- _What you are asked to do_:
Restate word for word every line from the top of the data below down through the line that holds "The predicted pose".

- _Data shown_:

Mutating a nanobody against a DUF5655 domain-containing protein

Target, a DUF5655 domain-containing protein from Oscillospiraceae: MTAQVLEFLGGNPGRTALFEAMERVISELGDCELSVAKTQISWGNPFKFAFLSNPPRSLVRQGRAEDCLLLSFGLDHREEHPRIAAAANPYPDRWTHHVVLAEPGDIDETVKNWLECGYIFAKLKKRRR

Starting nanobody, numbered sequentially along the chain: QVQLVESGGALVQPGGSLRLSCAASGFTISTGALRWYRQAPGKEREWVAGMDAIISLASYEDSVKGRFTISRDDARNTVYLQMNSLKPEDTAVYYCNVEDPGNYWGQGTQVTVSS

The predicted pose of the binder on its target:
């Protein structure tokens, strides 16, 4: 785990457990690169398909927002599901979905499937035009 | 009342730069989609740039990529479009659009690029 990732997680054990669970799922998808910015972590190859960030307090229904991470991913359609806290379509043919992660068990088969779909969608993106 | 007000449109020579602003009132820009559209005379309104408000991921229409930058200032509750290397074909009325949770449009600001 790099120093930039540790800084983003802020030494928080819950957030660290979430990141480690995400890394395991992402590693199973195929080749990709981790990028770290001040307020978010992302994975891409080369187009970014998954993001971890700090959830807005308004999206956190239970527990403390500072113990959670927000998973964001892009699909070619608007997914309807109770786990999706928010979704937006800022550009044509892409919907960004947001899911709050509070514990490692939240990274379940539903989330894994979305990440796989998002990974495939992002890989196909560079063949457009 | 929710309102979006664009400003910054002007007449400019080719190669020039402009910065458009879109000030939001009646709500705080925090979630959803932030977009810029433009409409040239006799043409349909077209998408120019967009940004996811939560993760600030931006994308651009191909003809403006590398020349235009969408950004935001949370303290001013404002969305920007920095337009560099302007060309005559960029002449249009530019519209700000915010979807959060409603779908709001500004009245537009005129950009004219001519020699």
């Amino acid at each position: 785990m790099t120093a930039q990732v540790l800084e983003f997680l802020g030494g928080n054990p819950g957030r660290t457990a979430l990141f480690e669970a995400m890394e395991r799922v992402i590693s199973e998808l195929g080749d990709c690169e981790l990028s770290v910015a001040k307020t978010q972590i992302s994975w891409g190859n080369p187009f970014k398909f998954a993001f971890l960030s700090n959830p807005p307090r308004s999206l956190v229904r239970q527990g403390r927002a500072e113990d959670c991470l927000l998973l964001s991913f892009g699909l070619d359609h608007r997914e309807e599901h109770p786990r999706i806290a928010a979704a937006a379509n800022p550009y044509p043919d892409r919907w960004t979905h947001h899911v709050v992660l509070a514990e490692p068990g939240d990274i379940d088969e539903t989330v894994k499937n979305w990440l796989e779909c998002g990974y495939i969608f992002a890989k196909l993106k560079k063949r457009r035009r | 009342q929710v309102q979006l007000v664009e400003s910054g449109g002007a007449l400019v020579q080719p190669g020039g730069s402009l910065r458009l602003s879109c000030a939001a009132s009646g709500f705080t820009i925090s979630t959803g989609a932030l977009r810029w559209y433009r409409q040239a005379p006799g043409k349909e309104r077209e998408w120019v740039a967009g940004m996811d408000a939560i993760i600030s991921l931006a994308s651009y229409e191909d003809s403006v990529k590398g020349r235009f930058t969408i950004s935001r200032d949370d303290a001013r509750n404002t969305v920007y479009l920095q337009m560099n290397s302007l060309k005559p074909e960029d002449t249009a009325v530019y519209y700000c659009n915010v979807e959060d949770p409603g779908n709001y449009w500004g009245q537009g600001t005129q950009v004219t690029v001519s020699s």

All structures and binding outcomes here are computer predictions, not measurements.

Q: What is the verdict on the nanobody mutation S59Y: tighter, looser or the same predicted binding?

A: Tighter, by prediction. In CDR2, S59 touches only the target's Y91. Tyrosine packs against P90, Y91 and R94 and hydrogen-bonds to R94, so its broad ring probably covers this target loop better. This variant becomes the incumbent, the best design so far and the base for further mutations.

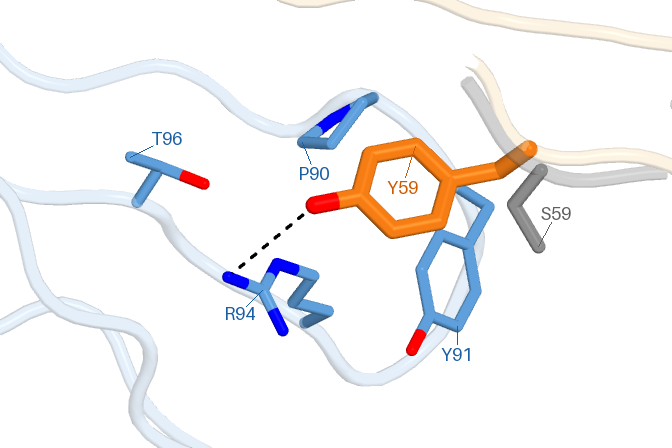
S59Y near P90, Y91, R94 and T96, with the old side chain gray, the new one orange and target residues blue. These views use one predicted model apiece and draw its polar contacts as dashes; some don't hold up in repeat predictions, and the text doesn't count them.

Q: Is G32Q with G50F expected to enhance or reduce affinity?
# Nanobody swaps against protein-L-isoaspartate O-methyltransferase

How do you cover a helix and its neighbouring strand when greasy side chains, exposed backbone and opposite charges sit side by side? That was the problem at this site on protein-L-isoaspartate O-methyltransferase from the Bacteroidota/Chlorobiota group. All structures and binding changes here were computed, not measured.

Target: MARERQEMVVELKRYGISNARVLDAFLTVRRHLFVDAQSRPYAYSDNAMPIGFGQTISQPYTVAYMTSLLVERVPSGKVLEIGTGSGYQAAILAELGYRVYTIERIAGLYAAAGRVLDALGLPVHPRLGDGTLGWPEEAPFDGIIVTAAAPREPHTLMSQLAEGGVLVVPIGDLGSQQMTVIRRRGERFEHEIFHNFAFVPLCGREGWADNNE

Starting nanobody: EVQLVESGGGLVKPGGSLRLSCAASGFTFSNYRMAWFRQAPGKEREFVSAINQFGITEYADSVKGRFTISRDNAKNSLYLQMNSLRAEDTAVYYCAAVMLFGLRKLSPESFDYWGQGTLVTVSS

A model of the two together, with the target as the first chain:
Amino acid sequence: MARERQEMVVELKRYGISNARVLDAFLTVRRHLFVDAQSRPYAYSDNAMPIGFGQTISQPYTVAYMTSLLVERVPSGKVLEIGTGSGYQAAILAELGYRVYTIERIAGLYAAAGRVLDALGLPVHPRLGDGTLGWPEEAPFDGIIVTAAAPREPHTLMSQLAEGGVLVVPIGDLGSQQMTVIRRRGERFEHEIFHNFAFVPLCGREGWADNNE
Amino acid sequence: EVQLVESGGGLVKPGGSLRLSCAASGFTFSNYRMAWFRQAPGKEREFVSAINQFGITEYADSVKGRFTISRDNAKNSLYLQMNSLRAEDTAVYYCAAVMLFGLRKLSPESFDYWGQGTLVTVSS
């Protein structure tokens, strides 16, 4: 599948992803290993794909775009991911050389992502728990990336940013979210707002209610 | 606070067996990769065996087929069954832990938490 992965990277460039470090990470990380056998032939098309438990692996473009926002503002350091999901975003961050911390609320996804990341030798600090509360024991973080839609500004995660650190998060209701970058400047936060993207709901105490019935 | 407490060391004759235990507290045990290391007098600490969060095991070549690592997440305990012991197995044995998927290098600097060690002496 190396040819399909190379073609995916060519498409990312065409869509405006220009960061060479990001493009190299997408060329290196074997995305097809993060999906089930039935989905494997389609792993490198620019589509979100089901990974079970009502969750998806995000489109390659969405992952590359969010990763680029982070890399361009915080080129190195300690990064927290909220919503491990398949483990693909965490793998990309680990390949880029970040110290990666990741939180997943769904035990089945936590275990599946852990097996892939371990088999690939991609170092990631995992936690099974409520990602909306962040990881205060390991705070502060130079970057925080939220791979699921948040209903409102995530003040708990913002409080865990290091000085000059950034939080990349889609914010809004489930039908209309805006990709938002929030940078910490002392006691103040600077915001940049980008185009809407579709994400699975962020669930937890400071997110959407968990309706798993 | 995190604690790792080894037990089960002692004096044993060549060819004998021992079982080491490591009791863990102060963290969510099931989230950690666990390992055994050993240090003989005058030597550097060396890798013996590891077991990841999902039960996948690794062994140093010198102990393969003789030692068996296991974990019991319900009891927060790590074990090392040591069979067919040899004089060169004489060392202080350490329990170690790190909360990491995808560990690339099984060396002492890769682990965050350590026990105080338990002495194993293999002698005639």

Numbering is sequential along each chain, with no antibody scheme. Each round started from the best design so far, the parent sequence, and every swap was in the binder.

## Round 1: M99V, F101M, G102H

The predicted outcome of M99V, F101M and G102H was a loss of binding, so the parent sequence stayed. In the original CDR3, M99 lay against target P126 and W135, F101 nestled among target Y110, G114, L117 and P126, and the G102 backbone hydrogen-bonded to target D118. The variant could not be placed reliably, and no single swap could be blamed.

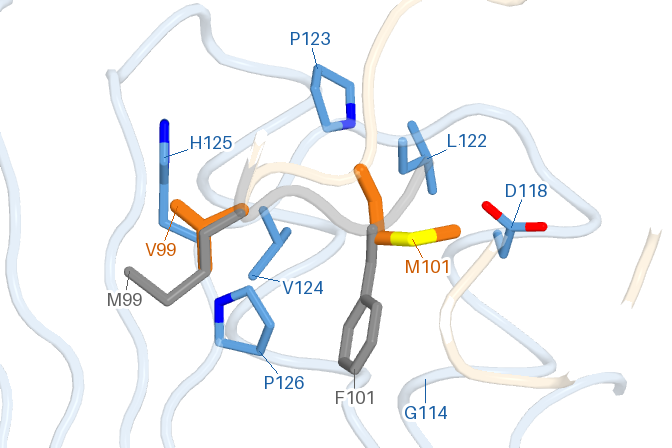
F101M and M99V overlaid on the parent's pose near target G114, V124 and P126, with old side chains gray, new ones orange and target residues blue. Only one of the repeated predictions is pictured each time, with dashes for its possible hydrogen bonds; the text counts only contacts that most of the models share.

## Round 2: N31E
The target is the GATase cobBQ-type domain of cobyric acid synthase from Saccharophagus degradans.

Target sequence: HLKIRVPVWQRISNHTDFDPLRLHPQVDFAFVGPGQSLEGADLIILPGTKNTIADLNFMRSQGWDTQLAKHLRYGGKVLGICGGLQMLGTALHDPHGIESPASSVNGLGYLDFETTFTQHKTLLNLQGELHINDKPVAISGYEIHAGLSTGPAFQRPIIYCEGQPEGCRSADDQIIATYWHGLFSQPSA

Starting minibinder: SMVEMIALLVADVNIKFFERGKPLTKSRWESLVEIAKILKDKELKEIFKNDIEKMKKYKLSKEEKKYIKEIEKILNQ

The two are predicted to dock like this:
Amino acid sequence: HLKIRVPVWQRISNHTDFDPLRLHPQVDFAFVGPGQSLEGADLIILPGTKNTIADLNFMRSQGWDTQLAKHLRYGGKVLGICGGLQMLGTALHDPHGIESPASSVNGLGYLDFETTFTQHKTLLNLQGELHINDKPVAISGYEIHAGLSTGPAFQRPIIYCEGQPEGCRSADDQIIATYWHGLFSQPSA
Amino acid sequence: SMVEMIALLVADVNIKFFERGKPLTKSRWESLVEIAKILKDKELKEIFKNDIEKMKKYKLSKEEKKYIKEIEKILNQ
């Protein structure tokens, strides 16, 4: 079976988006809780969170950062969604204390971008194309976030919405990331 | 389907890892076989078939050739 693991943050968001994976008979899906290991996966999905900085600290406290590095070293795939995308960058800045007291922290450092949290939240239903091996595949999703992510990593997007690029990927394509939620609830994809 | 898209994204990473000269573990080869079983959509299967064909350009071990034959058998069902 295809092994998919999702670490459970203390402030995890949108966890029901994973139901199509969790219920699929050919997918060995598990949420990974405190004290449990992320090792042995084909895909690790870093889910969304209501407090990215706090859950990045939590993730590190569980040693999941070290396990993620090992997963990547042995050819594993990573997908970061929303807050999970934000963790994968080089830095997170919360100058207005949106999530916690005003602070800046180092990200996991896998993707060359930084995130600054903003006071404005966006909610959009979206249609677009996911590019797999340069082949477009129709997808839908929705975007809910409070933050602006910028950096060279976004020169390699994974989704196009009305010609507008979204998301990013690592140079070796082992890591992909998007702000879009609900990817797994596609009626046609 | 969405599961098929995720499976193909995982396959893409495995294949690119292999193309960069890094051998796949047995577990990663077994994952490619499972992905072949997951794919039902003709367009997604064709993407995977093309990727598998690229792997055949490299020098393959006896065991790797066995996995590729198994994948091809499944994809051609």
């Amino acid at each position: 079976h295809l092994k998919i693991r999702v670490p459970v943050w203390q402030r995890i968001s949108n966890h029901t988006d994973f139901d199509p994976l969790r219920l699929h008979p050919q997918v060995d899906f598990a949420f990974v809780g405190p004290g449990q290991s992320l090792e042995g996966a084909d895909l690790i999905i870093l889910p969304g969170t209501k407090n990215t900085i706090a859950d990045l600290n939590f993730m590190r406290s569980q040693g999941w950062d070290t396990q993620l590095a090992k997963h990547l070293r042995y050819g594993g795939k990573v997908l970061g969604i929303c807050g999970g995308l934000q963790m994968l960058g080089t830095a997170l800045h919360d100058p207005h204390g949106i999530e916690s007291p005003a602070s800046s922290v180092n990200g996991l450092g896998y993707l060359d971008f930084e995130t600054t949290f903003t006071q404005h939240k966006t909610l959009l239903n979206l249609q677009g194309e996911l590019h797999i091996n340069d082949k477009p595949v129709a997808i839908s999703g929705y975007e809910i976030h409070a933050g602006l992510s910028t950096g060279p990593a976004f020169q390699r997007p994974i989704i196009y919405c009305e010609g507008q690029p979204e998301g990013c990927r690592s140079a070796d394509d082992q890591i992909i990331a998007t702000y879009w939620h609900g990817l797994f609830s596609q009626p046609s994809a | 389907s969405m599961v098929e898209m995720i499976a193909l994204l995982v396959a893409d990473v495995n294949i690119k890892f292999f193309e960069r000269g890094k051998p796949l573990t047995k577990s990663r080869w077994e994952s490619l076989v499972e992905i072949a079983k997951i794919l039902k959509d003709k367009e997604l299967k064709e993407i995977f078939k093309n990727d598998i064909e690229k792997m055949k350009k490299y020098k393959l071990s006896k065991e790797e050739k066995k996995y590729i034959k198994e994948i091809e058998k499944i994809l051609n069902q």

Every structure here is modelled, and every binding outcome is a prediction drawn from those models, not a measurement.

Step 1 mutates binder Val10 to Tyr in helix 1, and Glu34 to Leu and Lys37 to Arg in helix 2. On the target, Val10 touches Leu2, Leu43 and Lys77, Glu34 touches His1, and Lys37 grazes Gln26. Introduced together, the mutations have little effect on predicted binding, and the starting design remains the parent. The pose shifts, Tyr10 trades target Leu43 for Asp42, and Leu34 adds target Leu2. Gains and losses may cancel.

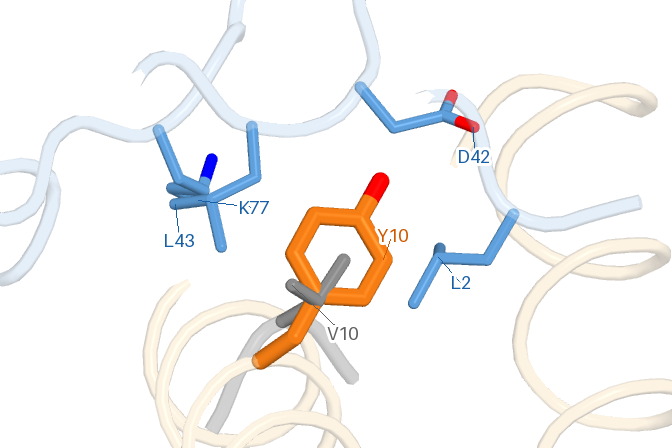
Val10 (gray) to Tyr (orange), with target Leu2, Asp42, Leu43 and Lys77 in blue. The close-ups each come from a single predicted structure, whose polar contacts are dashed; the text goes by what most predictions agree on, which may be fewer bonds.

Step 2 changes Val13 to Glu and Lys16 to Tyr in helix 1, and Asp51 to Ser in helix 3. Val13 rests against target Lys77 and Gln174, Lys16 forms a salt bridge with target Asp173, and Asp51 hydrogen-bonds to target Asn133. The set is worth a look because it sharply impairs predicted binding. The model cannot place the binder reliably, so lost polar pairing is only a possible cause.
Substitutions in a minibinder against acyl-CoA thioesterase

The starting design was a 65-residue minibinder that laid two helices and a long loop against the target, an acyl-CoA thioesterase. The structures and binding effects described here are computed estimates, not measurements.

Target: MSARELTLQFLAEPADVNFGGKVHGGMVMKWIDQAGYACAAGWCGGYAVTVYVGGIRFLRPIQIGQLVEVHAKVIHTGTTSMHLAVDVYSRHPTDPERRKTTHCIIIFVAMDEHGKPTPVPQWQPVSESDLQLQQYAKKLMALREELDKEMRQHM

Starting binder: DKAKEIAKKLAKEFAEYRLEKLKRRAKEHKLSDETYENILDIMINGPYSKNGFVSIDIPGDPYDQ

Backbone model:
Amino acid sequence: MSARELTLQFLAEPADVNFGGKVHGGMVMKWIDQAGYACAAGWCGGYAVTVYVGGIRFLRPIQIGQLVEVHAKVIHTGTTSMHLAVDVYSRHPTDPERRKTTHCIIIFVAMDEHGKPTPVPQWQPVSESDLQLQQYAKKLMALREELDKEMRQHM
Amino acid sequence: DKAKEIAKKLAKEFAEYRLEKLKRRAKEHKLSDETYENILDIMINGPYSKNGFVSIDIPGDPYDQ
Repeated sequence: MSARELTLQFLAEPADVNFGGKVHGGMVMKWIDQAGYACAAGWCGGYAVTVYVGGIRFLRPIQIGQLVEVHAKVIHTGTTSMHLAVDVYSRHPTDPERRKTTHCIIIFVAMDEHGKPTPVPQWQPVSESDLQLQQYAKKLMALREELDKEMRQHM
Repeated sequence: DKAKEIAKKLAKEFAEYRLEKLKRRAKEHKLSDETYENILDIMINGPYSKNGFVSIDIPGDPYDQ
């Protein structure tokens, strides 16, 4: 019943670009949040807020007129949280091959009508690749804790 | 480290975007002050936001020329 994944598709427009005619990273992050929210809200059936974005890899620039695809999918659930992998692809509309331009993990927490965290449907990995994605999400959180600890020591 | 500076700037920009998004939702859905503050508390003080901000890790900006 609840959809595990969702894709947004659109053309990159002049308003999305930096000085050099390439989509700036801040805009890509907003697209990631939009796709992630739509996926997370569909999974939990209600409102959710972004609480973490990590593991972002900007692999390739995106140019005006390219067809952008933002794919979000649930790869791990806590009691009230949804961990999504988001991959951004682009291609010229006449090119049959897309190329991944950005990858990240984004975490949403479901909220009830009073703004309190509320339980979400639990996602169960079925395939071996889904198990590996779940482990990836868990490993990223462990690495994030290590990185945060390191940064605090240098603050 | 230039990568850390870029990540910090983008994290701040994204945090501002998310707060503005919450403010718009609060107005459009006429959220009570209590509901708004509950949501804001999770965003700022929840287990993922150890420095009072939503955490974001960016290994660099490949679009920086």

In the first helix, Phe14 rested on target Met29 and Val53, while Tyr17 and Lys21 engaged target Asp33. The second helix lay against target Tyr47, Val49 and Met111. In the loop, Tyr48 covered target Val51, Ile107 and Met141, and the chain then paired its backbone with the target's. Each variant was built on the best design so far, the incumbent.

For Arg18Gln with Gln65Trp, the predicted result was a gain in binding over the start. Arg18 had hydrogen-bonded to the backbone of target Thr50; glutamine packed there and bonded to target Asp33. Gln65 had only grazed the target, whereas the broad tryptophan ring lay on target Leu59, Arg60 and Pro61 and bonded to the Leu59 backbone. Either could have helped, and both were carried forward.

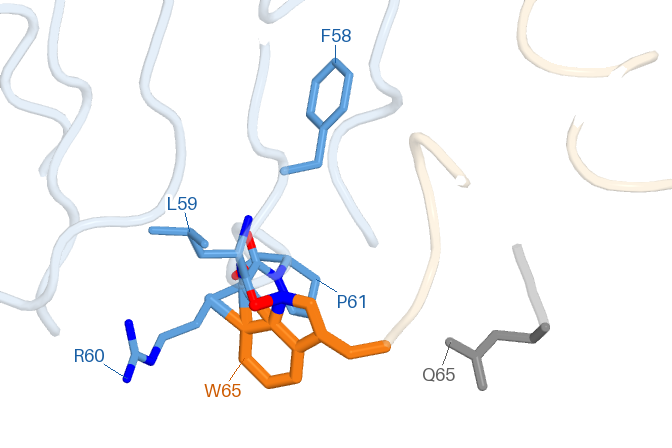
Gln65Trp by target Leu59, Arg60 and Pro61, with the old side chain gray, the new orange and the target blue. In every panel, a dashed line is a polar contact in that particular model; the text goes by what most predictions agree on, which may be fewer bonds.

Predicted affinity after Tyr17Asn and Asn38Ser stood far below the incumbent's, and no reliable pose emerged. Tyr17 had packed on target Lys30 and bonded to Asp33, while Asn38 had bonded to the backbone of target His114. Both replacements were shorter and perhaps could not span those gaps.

- _Solution for this exercise_:
Mutating a nanobody against a DUF5655 domain-containing protein

Target, a DUF5655 domain-containing protein from Oscillospiraceae: MTAQVLEFLGGNPGRTALFEAMERVISELGDCELSVAKTQISWGNPFKFAFLSNPPRSLVRQGRAEDCLLLSFGLDHREEHPRIAAAANPYPDRWTHHVVLAEPGDIDETVKNWLECGYIFAKLKKRRR

Starting nanobody, numbered sequentially along the chain: QVQLVESGGALVQPGGSLRLSCAASGFTISTGALRWYRQAPGKEREWVAGMDAIISLASYEDSVKGRFTISRDDARNTVYLQMNSLKPEDTAVYYCNVEDPGNYWGQGTQVTVSS

The predicted pose of the binder on its target:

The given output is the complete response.